Can we use the above fact to say $h_{\mu}(T) \leq (n+t)h_{\mu}(f)$?
Edit: As it was mentioned in comments, $T$ is not necessarily measure preserving. I add the assumption that $T$ is measure preserving.
 A: If I understand right, your function $m$ (for a fixed $n$) takes on only finitely many values, which are all measurable sets. You can then define the partition $\{m^{-1}(i)\}$ and the associated finite $\sigma$-algebra $\mathcal{B}$.
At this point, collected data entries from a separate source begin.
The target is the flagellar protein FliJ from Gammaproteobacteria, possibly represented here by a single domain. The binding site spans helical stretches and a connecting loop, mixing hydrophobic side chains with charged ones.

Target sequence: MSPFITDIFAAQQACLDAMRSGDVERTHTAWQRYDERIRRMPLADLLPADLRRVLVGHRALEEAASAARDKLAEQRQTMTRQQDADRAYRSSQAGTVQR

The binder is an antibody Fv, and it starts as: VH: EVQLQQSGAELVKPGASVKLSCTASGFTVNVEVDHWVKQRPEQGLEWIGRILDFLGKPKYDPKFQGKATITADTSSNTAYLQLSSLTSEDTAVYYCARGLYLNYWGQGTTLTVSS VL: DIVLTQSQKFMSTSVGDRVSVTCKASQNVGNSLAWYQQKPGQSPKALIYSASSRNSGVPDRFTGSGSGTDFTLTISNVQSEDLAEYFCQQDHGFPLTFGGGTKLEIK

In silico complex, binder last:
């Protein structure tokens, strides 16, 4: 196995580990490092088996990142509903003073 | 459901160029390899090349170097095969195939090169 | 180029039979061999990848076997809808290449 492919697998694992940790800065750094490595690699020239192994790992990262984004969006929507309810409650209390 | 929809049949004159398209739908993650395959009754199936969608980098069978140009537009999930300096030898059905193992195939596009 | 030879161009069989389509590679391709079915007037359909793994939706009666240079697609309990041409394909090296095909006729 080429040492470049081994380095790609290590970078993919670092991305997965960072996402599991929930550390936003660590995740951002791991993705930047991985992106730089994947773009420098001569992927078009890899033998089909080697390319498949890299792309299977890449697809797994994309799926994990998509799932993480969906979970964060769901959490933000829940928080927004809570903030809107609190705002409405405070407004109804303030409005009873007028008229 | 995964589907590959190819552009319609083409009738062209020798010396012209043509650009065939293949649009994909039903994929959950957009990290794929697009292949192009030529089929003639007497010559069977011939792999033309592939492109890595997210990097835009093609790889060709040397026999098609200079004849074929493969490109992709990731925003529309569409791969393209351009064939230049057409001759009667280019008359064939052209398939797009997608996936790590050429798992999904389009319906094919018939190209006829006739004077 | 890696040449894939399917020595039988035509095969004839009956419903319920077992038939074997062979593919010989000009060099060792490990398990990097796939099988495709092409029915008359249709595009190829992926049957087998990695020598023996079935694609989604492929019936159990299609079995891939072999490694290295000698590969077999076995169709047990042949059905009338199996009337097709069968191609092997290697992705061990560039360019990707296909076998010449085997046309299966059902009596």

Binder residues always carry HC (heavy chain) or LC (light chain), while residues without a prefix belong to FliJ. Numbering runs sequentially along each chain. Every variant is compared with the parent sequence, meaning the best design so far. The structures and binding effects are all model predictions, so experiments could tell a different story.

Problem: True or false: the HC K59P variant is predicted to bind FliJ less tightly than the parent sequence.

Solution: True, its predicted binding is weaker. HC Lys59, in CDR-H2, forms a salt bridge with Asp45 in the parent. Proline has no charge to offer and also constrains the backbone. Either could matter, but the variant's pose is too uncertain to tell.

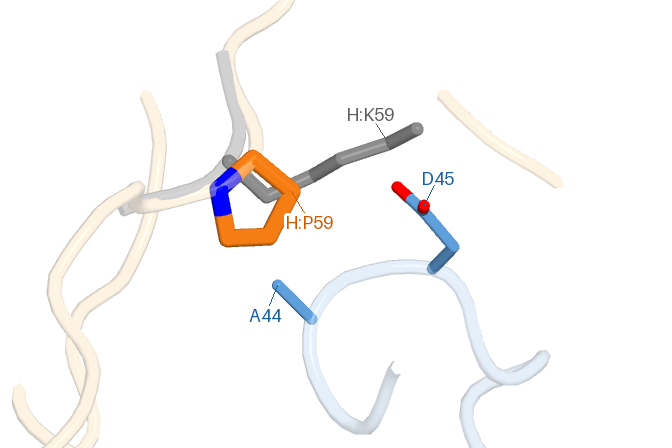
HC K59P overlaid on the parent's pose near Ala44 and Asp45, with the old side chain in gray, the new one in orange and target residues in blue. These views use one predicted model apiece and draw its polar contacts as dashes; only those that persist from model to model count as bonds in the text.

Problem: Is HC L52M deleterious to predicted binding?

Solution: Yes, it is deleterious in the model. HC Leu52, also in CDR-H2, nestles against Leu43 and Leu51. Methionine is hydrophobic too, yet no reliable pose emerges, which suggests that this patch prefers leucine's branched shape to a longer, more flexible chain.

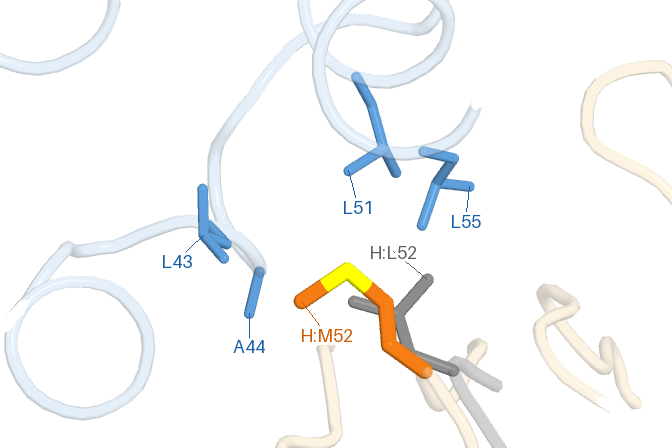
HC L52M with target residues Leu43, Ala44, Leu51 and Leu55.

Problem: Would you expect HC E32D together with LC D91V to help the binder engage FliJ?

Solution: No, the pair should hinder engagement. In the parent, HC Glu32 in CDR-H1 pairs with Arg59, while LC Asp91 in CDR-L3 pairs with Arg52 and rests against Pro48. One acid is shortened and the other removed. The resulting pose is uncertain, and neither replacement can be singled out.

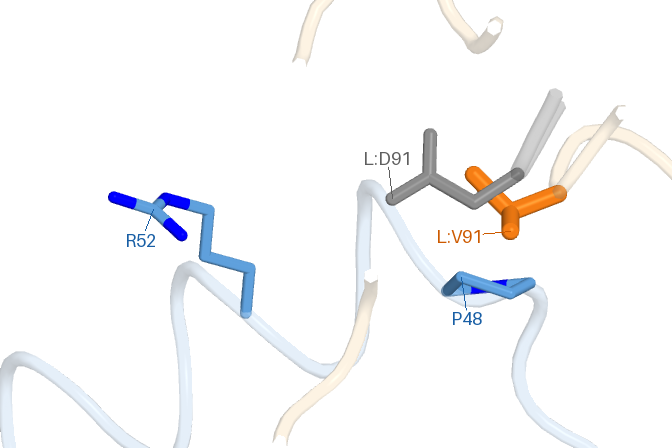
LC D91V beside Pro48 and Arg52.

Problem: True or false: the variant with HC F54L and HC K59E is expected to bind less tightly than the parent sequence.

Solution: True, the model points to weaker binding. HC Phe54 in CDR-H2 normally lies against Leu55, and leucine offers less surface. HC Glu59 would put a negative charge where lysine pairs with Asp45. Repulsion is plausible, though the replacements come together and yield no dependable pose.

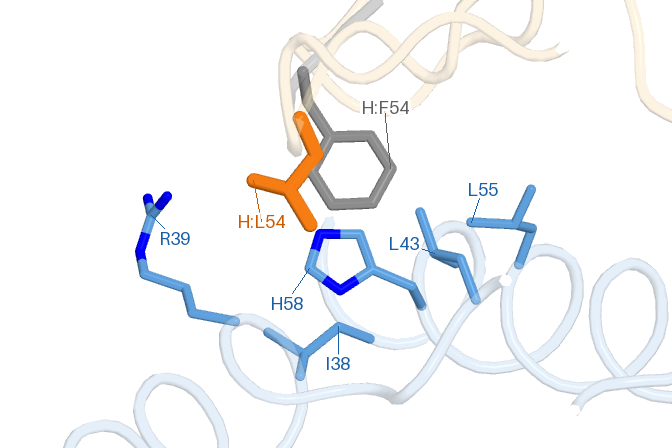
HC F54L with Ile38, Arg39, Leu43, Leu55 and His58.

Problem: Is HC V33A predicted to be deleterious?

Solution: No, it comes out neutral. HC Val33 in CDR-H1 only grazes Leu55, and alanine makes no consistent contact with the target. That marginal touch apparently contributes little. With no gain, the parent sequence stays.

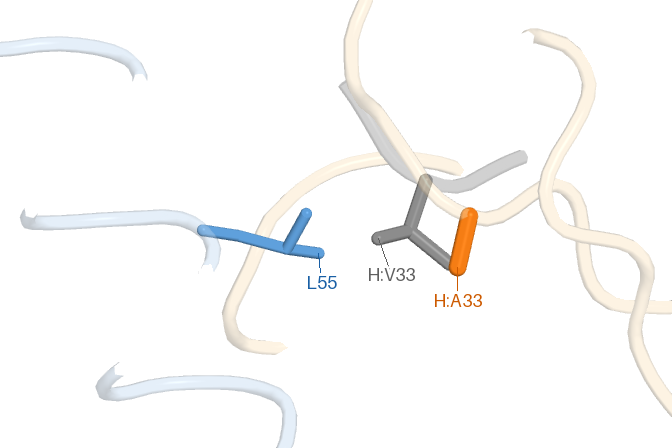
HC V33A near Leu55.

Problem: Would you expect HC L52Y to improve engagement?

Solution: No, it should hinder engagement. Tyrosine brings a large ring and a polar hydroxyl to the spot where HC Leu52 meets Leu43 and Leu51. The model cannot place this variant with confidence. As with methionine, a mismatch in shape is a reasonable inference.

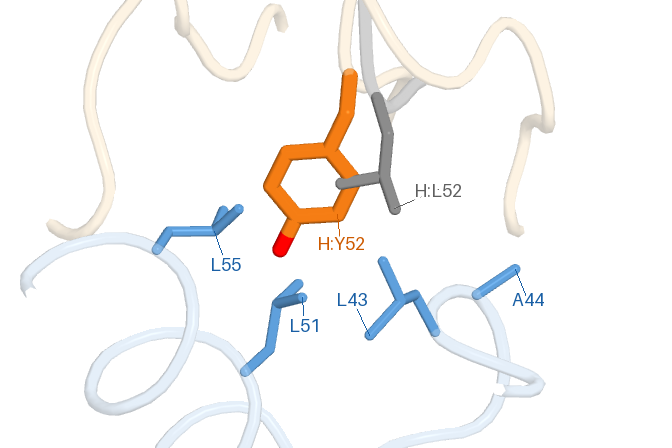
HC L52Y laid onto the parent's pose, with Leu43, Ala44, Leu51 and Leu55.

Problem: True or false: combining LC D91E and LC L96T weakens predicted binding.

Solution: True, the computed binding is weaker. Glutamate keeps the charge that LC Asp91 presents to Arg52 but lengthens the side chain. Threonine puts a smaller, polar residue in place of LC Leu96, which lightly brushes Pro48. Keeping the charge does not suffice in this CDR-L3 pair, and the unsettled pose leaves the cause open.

If we define $\mathcal{A}$ to be any finite sub-$\sigma$-algebra of your original $\sigma$-algebra of measurable sets, then it's well-known (Corollary 4.10 of Walters) that $k^{-1} H_\mu\left(\bigvee_{i=0}^{k-1} T^{-i} \mathcal{A} \right)$ converges (in fact decreases) to $h_\mu(T, \mathcal{A})$.
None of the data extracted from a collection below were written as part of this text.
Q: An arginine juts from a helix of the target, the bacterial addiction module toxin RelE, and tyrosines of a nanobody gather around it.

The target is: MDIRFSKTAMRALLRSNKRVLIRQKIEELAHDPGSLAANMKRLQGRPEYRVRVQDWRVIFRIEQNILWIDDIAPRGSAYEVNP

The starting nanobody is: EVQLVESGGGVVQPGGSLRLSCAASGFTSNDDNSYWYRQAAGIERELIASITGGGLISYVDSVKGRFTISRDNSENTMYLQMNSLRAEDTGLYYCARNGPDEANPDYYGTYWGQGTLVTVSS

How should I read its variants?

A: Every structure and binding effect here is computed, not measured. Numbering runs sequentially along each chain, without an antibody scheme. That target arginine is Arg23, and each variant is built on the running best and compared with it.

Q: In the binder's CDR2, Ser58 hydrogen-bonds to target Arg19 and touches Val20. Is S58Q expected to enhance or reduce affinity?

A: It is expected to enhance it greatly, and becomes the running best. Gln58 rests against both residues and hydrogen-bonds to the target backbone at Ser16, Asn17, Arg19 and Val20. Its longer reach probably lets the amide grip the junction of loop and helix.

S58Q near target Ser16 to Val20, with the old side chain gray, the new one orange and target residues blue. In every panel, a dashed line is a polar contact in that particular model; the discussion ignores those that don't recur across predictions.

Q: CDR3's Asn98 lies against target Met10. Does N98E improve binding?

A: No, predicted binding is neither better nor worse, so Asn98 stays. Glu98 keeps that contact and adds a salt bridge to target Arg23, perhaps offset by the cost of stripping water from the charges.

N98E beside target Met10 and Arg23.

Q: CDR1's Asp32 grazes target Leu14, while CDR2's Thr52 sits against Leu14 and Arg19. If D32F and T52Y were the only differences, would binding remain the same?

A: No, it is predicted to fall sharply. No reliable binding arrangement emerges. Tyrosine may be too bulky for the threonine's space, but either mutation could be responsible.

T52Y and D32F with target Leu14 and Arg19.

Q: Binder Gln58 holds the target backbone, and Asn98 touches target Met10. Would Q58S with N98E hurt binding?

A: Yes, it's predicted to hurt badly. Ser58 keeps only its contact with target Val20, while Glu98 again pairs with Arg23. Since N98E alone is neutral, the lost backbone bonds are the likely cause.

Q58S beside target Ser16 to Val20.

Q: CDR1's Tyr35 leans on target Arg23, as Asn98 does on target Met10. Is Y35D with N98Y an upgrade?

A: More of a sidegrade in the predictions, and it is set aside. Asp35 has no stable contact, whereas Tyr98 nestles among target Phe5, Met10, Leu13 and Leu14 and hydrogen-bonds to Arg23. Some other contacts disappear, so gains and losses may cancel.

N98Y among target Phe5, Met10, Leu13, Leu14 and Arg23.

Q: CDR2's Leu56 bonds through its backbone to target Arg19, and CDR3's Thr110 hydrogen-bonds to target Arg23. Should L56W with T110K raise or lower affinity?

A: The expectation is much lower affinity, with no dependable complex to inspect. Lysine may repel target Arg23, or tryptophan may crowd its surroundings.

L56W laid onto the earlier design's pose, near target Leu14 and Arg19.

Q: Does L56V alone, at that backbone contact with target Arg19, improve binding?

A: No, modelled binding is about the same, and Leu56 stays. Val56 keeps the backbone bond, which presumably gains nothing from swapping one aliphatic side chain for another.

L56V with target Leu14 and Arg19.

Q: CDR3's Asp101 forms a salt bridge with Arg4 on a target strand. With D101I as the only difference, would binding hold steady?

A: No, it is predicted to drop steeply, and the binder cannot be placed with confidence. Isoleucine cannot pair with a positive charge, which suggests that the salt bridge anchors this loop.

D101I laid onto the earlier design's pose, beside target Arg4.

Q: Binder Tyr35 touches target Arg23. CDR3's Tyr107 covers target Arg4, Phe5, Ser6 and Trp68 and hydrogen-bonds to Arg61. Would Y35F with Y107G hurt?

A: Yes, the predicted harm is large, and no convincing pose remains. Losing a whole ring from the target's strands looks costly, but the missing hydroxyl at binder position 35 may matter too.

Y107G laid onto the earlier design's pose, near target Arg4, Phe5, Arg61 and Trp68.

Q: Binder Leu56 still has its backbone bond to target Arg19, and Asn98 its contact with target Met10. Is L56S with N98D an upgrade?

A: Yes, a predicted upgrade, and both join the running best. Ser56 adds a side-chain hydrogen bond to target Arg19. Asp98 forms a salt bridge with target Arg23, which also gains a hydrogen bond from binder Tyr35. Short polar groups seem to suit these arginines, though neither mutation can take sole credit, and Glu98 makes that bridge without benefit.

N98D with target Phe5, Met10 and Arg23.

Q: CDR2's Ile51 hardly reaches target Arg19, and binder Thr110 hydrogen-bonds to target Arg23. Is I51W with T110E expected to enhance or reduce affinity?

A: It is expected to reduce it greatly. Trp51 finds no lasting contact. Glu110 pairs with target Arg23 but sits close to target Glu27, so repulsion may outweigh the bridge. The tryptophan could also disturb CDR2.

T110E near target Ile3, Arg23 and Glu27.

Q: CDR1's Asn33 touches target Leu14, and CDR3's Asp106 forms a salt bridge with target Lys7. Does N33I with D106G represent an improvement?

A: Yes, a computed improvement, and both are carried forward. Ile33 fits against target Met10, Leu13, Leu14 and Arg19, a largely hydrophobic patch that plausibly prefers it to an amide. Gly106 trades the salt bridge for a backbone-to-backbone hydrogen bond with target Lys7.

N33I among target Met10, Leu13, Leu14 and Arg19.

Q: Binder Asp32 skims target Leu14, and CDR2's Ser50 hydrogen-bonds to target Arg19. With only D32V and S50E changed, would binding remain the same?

In your case, I think by definition $\bigvee_{i = 0}^k T^{-i} \mathcal{A}$ is contained in
$\bigvee_{i = 0}^{k(n+t)-1} f^{-i} (\mathcal{A} \vee \mathcal{B})$. Therefore,
$k^{-1} H_\mu\left(\bigvee_{i=0}^{k-1} T^{-i} \mathcal{A} \right)
\leq k^{-1} H_\mu\left(\bigvee_{i = 0}^{k(n+t)-1} f^{-i} (\mathcal{A} \vee \mathcal{B}) \right) = (n+t) (k(n+t))^{-1} H_\mu\left(\bigvee_{i = 0}^{k(n+t)-1} f^{-i} (\mathcal{A} \vee \mathcal{B}) \right).$
But by the above, the first quantity approaches $h_\mu(T, \mathcal{A})$ and the final quantity approaches $(n+t) h_\mu(f, \mathcal{A} \vee \mathcal{B})$. Therefore, $h_\mu(T, \mathcal{A}) \leq (n+t) h_\mu(f, \mathcal{A} \vee \mathcal{B})$, and then taking the supremum over $\mathcal{A}$ yields $h_\mu(T) \leq (n+t) h_\mu(f)$.